Q: You mentioned the idea of measuring outcomes and collecting data. How much of a role will this have in the assisted living space? Will the concept of penalties for high readmissions spread from hospitals to skilled nursing to assisted living?

CH: It’s absolutely going to be a factor, and it will spread to assisted living. The larger companies in this company and the leaders are very well aware of those, and are already taking steps to deal with this.

We used to go around to hospitals and doctors’ offices and bring them cupcakes. It was a nice thing to do, but the reality is, now they’re going to be looking at standard deviations for falls and trying to understand how this community has a good or better track record compared to other communities in the area.

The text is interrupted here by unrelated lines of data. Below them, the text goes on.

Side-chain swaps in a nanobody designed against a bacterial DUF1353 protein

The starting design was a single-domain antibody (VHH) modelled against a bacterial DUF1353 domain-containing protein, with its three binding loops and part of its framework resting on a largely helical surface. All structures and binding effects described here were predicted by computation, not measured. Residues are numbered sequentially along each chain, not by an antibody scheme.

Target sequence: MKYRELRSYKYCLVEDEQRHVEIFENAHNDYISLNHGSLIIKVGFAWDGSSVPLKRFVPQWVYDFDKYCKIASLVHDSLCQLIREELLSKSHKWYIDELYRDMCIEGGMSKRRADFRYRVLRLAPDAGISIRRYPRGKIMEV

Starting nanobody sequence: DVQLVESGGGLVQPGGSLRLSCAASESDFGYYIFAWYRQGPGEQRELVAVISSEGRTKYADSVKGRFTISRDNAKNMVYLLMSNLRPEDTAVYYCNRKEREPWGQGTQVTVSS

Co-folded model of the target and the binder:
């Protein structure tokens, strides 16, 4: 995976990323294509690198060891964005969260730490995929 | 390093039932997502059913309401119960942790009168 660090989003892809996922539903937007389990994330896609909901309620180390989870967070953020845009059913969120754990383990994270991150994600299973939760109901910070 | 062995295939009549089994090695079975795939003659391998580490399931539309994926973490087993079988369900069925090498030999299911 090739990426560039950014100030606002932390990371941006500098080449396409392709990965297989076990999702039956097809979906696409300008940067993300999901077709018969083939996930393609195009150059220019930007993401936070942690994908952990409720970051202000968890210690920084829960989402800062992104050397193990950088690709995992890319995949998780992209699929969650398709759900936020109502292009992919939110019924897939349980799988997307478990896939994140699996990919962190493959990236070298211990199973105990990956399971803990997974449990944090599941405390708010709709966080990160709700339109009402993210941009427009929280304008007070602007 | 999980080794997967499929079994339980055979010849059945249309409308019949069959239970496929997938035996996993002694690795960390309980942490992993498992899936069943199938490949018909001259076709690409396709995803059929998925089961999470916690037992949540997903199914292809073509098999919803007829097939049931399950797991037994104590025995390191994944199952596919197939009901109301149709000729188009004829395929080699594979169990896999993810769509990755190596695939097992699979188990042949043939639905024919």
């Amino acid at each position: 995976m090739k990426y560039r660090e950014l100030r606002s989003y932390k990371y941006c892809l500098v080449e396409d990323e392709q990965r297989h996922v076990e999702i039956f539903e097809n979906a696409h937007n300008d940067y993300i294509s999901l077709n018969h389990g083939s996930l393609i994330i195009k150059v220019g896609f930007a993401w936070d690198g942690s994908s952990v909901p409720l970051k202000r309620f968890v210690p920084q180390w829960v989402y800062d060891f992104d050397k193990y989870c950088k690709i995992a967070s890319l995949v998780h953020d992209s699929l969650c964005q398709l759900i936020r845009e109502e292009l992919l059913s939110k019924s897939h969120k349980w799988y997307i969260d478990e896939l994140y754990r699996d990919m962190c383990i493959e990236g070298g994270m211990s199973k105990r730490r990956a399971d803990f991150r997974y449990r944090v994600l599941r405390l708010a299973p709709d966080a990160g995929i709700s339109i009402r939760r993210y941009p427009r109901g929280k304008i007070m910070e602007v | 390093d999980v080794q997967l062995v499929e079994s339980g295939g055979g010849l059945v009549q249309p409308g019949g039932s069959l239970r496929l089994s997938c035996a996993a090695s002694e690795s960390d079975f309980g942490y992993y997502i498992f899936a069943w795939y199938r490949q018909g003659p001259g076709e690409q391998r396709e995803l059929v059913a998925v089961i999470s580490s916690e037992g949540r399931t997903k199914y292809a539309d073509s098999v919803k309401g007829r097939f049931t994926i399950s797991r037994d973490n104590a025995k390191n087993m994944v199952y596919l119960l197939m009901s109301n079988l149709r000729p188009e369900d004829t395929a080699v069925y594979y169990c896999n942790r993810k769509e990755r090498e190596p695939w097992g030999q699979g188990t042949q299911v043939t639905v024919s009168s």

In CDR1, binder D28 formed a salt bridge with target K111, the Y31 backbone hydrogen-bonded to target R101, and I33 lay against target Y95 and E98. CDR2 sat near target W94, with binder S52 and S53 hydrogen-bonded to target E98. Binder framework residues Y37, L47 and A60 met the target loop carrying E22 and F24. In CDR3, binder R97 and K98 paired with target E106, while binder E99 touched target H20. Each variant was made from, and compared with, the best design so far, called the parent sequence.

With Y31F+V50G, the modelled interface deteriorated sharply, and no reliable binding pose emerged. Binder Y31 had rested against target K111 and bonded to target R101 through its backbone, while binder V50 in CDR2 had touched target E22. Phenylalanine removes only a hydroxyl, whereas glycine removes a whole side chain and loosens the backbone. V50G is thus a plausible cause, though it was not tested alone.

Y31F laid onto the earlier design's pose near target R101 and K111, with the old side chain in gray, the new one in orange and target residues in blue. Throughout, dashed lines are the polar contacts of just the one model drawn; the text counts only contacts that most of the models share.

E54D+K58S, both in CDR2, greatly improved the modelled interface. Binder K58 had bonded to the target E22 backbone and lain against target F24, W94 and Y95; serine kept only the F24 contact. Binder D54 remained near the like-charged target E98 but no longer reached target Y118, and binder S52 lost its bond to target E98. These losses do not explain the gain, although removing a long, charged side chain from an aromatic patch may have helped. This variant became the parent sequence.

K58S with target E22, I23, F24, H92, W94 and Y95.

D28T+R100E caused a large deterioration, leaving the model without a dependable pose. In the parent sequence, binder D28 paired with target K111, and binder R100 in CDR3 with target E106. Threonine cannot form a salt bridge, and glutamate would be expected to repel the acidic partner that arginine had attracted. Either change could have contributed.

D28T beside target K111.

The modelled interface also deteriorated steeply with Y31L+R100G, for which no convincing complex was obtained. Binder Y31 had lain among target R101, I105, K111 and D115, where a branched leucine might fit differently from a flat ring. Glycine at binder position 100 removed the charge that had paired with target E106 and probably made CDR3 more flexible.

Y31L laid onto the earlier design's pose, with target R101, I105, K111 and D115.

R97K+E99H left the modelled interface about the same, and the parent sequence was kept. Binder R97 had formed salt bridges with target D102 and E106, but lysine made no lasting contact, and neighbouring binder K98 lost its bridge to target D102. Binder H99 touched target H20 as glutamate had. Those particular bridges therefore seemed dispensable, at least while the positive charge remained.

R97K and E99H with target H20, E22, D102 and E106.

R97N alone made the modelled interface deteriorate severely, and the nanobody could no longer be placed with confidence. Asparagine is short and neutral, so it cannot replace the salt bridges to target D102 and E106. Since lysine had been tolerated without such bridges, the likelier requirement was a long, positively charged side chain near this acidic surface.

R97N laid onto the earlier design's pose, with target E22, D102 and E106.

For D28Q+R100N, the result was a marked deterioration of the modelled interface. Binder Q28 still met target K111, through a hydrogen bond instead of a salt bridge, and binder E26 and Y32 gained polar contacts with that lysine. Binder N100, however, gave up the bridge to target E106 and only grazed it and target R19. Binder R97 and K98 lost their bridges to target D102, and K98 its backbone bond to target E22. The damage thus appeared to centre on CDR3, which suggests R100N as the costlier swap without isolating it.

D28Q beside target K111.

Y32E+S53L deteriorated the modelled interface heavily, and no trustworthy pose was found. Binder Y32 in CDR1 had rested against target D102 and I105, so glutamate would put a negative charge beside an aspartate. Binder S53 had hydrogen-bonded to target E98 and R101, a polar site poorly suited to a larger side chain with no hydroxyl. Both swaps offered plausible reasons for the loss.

We will still serve residents one person at a time but we are going to be held more accountable for measurable outcomes.

Q: With memory care expected to become an even greater need (according to Prof. Victor Regnier, who says up to 80% of future assisted living residents may have cognitive impairments of some sort), how do you think this will be addressed within assisted living, especially in terms of staffing and training?

CH: I would think Prof. Regnier is probably right, looking at the epidemic of Alzheimer’s disease and the expectation that some form of dementia will affect about half of those over age 85.

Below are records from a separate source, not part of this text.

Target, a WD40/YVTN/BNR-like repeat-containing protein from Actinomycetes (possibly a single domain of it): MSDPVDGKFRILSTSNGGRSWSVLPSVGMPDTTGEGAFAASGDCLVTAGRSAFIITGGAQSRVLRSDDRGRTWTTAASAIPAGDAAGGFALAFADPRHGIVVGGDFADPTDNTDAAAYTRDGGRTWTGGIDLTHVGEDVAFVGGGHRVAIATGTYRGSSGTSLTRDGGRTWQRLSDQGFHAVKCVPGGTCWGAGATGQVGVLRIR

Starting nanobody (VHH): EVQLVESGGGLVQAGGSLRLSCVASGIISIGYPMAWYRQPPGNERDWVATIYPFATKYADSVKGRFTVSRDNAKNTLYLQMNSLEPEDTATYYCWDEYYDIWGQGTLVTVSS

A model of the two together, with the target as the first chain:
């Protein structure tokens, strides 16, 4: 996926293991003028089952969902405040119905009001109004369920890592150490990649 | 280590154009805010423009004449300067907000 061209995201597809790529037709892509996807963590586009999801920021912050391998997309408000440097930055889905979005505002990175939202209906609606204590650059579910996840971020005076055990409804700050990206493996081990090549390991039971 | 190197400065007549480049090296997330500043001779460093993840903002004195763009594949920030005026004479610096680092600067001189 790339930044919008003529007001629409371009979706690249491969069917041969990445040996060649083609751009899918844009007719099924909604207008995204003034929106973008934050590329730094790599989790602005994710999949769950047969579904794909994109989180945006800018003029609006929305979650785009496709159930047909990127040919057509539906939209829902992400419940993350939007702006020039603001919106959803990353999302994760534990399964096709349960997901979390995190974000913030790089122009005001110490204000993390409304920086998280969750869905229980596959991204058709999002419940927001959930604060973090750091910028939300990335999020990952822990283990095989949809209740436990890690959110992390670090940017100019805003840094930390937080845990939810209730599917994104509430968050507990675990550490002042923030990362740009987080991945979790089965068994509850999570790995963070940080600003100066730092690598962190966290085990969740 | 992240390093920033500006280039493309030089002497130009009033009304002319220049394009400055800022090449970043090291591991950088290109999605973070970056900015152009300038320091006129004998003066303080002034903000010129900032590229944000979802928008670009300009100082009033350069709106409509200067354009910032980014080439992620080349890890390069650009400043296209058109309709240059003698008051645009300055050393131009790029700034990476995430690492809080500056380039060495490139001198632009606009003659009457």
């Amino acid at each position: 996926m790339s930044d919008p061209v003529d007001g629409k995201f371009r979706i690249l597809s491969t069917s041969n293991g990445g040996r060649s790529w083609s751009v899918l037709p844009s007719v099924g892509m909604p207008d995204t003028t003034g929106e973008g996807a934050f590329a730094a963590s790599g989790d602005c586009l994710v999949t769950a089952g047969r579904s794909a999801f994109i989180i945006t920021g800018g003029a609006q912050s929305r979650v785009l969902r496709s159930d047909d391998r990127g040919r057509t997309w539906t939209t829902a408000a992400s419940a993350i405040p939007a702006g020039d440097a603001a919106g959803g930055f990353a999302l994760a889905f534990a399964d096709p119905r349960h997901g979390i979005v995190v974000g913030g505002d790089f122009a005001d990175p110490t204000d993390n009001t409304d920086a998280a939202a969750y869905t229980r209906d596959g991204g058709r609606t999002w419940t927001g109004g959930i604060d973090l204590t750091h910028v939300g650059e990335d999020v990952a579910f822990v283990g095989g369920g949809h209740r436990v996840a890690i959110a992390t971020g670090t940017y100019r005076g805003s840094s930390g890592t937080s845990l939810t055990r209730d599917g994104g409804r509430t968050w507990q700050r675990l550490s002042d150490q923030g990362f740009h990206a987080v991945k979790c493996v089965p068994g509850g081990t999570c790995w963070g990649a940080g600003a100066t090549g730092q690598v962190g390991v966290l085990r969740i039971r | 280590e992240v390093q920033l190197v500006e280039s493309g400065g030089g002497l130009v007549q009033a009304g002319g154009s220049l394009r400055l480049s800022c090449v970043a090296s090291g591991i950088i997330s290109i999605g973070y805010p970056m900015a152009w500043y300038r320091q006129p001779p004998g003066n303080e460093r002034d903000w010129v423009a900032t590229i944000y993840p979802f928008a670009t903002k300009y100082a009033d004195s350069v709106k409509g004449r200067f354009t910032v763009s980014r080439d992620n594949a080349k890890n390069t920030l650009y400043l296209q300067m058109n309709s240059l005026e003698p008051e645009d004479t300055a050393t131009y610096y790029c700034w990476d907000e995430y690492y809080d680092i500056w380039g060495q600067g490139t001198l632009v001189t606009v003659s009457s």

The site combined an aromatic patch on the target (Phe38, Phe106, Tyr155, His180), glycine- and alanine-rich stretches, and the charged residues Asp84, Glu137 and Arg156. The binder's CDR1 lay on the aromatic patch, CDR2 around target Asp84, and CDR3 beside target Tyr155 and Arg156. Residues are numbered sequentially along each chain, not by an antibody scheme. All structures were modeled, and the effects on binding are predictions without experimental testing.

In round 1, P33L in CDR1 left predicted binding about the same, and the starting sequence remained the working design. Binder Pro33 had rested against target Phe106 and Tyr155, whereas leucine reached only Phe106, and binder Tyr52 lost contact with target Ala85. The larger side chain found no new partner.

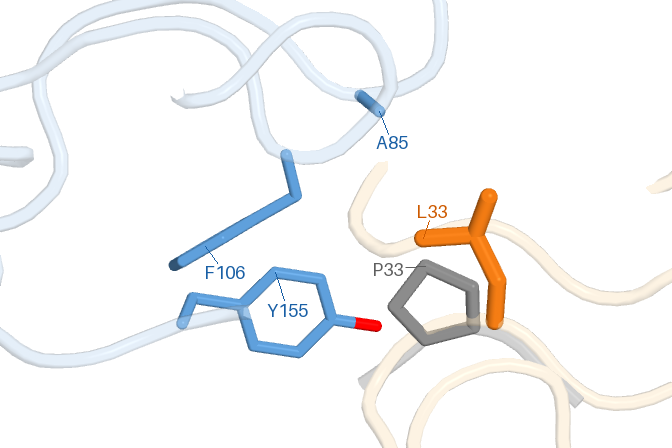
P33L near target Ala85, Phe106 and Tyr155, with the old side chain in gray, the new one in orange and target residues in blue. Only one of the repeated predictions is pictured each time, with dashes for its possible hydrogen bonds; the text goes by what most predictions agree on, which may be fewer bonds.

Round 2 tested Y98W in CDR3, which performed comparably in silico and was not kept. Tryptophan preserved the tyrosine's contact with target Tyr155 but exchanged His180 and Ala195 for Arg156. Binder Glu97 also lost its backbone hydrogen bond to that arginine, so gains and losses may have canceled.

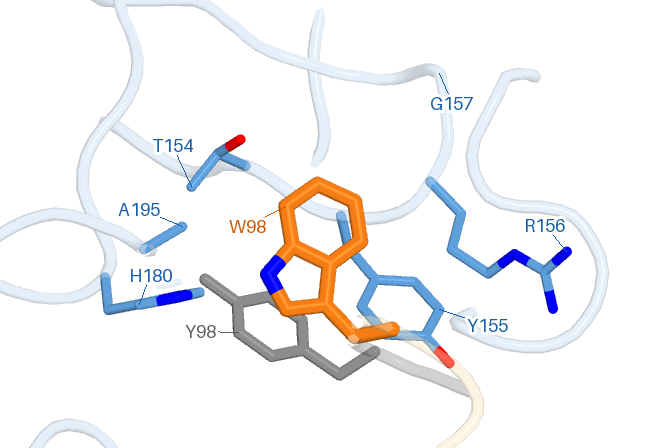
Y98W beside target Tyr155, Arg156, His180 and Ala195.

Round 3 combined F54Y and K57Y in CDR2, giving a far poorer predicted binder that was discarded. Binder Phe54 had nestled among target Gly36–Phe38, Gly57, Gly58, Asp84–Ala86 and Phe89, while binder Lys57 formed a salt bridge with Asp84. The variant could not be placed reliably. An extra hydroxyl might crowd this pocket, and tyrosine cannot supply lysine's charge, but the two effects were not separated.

When I was a kid, the only way you could talk on a screen was on The Jetsons. Now, there’s the Internet and [things like] Skype. You can alleviate loneliness and social isolation through the Internet. There are robotics and different technologies, such as automated medicine dispensers, that allow people to stay in their homes if they want to.

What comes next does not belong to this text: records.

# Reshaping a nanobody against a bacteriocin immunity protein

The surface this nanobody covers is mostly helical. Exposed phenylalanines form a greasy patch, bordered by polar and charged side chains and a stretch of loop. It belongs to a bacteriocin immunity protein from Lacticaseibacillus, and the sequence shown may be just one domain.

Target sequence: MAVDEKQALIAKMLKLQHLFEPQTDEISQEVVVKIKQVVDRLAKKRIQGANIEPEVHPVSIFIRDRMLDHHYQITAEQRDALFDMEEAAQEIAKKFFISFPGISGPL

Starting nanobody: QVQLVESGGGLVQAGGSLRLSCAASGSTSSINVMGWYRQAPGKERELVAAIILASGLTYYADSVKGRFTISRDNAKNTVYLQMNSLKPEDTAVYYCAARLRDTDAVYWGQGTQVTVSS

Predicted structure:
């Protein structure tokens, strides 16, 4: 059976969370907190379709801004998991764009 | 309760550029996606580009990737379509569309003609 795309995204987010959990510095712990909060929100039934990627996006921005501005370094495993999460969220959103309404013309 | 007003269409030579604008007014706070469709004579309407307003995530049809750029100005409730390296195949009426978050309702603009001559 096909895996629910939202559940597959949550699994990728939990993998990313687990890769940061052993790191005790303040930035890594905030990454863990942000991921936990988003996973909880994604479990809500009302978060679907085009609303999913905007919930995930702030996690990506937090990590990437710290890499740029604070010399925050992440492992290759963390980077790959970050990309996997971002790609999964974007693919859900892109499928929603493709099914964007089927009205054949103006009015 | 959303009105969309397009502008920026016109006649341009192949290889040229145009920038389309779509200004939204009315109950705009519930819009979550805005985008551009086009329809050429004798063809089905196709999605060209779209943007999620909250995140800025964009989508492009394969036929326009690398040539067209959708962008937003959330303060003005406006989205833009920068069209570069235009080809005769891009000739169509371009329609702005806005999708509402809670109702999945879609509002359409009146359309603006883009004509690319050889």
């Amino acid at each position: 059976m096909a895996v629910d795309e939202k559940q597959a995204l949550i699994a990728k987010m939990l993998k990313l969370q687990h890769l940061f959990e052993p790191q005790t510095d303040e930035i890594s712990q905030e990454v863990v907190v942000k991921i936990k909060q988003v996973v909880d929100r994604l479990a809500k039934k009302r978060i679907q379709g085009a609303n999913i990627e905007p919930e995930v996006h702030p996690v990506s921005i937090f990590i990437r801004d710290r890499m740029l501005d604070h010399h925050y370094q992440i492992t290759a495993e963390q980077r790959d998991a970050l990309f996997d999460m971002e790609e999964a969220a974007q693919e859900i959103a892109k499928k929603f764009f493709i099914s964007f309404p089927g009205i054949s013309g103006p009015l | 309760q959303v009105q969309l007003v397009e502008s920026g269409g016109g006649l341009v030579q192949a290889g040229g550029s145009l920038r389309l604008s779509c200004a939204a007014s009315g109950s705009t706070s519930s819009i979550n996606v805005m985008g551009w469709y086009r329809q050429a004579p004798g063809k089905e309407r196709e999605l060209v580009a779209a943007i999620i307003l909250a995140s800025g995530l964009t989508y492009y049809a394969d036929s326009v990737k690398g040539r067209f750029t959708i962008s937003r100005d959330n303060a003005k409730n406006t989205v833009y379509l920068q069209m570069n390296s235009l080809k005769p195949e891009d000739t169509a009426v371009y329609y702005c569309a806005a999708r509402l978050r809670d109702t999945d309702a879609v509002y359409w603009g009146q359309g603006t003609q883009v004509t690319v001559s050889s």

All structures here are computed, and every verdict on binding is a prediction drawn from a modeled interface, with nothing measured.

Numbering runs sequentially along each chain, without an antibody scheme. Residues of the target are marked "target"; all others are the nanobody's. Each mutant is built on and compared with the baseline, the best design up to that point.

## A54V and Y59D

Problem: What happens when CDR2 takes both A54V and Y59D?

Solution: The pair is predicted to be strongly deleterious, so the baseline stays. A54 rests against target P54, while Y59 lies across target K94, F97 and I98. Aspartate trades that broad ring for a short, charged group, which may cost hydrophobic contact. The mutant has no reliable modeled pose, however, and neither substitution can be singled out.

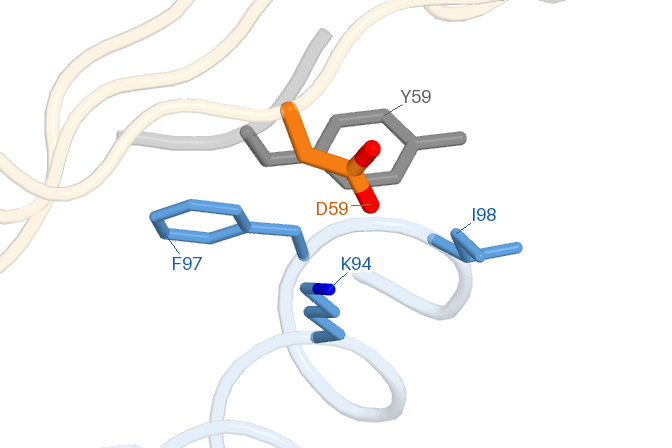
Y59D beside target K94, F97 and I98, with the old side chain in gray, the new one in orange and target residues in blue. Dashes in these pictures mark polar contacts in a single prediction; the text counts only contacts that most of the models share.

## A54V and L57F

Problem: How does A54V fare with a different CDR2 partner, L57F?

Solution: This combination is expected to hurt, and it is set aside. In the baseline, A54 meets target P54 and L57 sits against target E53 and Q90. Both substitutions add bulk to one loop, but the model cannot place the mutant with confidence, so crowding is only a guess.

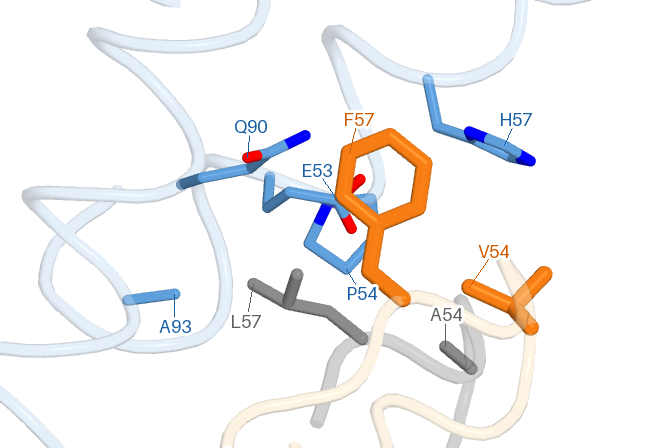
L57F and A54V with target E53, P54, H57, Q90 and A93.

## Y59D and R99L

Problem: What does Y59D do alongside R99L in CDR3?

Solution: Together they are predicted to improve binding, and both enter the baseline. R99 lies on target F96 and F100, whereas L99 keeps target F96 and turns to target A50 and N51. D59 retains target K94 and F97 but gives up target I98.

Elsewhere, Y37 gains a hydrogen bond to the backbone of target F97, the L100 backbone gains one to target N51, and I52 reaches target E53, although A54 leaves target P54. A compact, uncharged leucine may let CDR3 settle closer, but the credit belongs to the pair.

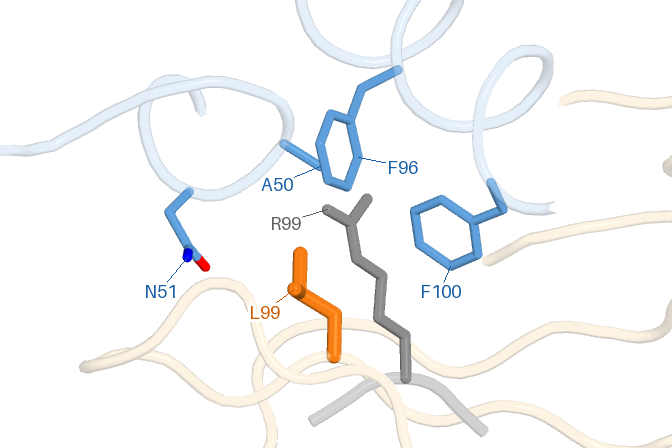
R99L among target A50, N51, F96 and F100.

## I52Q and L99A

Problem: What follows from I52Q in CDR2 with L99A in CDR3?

It’s different if you have cognitive impairments. You can’t stay at home if you can’t prevent yourself from wandering out on the street.

When I started Southern Assisted Living 1995, we decided to have memory care within our assisted living building, and to train in a very proactive way. It was considered a very radical concept at the time. We saw something that was going to evolve into a big part of assisted living. I think people will need to spend more time and training dollars [for memory care]. It’s going to impact design, too: As well as you think you have it, it’s not easy to retrofit assisted living into memory care.

Q: What are some dangers facing the industry, and how does leadership factor into the evolution of assisted living?

CH: Complacency will be our enemy. We need to be thinking about new business models. I don’t think the baby boomers are just going to want to move into their parents’ senior living community. They’re going to have their own ideas. The people who are incumbent in the industry now—if they don’t stay on their toes, there could be new entrants to the sector who develop things and take the lead. It may not even be within walls, it may be more service-oriented, delivering care to people in their homes.

There are a lot of big changes coming, but the industry has always had great leadership.

In New Zealand, it’s such a small country, you’d think they talk more, but in a way they talk less. There are only three to four providers, and they get paranoid about trade secrets. 

The U.S. is so enormous—someone from Texas versus a Seattle provider is not really worried about their market getting stolen. People are open to share ideas, and it’s really positive for the sector.